One positive aspect of COVID 19 is that people are reading more. And while reading is always an excellent pastime, please take a moment to consider ordering your books from independent bookstores, whose very existence must compete with the online sites of mammoth distributors.

In 2019 there were 2,524 independent bookstores in America. I hope that they all survive.

One of my earlier work fantasies was to run a bookstore. Like many other bibliophiles, it seems like the perfect existence, just be surrounded by books, book lovers, and cozy spaces.

However, it takes way more than that to run one successfully, as both Elizabeth Timothy and Mary Katherine Goddard soon found out.

Elizabeth Timothy is often credited as the first female publisher in America to own and operate a bookstore. As with many of the colonial bookstores, it was a part of Elizabeth’s printing business. At age 36, in 1738, she found herself a widow and took over her husband’s printing business in Charleston, S.C. On the side, she also printed and sold books, and oh yes, raised her six children.

If we jump ahead to 1775, we find Mary Katherine Goddard. She worked as a postmistress in Baltimore, Maryland, and ran a printing business with her brother. In addition to printing, she also offered books for sale.
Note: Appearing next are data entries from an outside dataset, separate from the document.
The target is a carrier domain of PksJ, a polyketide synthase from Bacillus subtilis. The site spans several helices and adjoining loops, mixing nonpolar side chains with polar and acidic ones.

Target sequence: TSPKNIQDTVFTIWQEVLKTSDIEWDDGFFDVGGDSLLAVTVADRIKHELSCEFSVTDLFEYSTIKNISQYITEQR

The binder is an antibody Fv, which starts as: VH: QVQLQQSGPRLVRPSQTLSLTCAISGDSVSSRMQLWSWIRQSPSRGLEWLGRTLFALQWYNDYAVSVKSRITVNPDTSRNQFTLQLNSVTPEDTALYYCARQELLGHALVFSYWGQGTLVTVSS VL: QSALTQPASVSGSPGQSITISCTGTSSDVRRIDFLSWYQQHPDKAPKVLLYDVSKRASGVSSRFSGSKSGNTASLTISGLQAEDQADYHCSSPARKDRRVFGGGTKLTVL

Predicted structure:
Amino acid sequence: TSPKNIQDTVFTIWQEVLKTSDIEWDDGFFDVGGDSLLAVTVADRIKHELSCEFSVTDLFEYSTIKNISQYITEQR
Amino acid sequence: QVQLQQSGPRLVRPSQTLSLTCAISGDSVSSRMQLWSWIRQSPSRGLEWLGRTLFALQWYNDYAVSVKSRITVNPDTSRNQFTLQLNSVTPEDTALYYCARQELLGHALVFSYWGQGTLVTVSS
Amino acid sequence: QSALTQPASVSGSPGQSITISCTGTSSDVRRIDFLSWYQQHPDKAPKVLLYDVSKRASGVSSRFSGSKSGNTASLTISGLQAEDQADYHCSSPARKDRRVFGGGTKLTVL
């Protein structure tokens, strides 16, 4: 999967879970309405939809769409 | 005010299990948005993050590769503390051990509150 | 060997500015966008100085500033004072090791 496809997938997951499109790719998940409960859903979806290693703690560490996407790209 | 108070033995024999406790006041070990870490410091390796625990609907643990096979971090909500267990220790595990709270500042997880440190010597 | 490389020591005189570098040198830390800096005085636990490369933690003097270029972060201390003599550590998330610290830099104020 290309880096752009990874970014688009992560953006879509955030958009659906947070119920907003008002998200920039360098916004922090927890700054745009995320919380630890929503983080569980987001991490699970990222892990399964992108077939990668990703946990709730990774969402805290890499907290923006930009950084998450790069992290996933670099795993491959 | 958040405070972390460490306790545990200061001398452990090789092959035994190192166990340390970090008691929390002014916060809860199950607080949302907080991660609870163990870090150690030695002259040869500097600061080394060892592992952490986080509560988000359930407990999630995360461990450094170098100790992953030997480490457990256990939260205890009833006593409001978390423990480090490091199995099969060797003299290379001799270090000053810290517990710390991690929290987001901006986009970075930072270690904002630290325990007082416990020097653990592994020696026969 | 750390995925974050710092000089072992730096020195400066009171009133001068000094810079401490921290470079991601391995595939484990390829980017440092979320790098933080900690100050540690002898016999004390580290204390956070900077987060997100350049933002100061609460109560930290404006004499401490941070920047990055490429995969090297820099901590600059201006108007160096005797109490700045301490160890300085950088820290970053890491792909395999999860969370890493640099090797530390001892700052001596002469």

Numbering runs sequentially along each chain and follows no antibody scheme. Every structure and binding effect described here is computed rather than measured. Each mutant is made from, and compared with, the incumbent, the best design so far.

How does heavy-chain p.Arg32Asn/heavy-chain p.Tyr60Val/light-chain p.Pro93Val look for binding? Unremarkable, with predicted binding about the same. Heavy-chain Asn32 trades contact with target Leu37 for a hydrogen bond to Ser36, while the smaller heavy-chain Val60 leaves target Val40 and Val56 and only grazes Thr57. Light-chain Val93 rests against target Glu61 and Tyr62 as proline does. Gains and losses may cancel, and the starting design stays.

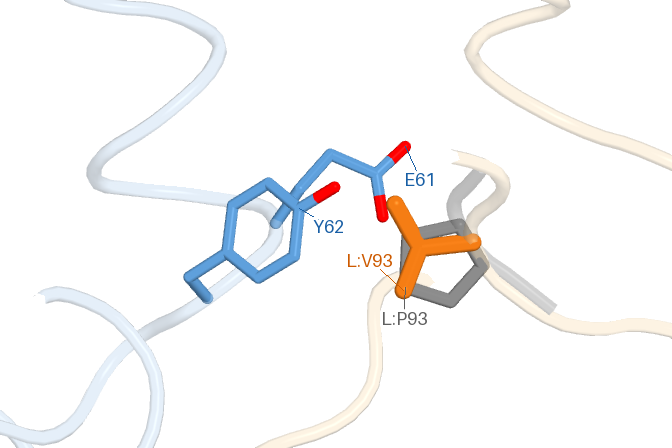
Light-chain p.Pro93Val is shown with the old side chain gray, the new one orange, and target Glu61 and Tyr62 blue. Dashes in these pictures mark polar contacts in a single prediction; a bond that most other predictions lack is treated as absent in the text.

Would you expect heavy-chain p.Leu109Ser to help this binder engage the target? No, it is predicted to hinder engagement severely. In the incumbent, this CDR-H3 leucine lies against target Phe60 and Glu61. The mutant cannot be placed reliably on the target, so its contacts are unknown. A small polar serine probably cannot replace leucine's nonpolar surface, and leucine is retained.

Her other claim to fame is that she printed the second copy of the Declaration of Independence with all of the signers’ names.

It seems that through the ages, women ran bookstores alongside men.

Of course, without writers, there would not have been any books to sell.

The first female writer to have a secular book published was Anne Bradstreet from Massachusetts in 1650. Her brother-in-law took her book of poems and had them published in London, then returned with the copies to the colony of Massachusetts.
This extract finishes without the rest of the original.